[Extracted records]
◇ ◇ ◇
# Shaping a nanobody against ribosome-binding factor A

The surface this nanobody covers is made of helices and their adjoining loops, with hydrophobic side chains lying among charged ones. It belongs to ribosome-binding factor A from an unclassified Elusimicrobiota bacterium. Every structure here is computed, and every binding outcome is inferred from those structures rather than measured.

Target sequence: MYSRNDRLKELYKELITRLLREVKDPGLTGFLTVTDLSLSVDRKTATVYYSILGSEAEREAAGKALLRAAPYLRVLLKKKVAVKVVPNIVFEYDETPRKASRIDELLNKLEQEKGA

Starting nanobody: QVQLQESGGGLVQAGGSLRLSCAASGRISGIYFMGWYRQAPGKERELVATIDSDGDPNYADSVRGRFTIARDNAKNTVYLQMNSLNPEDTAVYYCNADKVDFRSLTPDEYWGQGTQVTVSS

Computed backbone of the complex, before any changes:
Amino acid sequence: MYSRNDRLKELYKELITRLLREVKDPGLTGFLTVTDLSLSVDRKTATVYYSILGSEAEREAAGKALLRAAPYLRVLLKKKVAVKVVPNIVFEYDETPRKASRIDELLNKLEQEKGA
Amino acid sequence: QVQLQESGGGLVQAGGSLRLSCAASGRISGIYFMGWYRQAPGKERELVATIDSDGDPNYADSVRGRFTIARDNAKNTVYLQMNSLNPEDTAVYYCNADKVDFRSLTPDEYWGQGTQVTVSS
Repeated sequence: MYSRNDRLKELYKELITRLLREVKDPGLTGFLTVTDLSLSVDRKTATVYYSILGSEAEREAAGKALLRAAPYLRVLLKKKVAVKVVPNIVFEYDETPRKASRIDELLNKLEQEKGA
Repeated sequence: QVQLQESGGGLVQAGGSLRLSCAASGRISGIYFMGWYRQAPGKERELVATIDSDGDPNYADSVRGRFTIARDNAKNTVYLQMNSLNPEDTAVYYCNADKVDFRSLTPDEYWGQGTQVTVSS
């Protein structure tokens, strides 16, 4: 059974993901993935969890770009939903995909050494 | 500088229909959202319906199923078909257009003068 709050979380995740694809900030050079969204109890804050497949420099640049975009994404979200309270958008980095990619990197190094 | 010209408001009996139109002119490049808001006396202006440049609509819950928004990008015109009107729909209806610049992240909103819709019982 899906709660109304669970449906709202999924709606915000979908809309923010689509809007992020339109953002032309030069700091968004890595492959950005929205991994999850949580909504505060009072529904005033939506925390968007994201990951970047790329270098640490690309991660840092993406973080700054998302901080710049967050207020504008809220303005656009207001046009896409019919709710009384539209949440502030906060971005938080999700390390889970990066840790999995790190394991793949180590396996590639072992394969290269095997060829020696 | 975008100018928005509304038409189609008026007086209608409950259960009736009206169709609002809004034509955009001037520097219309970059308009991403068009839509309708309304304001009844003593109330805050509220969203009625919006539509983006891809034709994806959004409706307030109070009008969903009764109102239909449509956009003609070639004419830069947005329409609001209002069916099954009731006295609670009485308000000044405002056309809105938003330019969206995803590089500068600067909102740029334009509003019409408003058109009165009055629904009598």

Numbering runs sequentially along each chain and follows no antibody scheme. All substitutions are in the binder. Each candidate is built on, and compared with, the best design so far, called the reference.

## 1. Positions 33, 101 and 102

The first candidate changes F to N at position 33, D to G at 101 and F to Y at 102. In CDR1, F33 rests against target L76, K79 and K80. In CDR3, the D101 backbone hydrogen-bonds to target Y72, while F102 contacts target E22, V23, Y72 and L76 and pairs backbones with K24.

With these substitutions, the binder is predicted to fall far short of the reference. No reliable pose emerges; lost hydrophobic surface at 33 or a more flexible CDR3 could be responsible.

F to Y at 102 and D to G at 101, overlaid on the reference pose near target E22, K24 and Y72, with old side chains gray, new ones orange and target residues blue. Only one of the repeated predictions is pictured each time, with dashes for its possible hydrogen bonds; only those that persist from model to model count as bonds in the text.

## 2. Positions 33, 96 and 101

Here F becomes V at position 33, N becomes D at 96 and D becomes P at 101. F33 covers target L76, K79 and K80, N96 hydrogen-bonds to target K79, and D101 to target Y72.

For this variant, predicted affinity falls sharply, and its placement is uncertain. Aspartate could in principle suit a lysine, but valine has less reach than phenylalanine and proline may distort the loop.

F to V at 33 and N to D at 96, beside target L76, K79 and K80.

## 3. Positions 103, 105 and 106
◇ ◇ ◇
**What you will do:** Your reply should be a single number: the count of lines above that include the string "backbone".

**Solution:** 2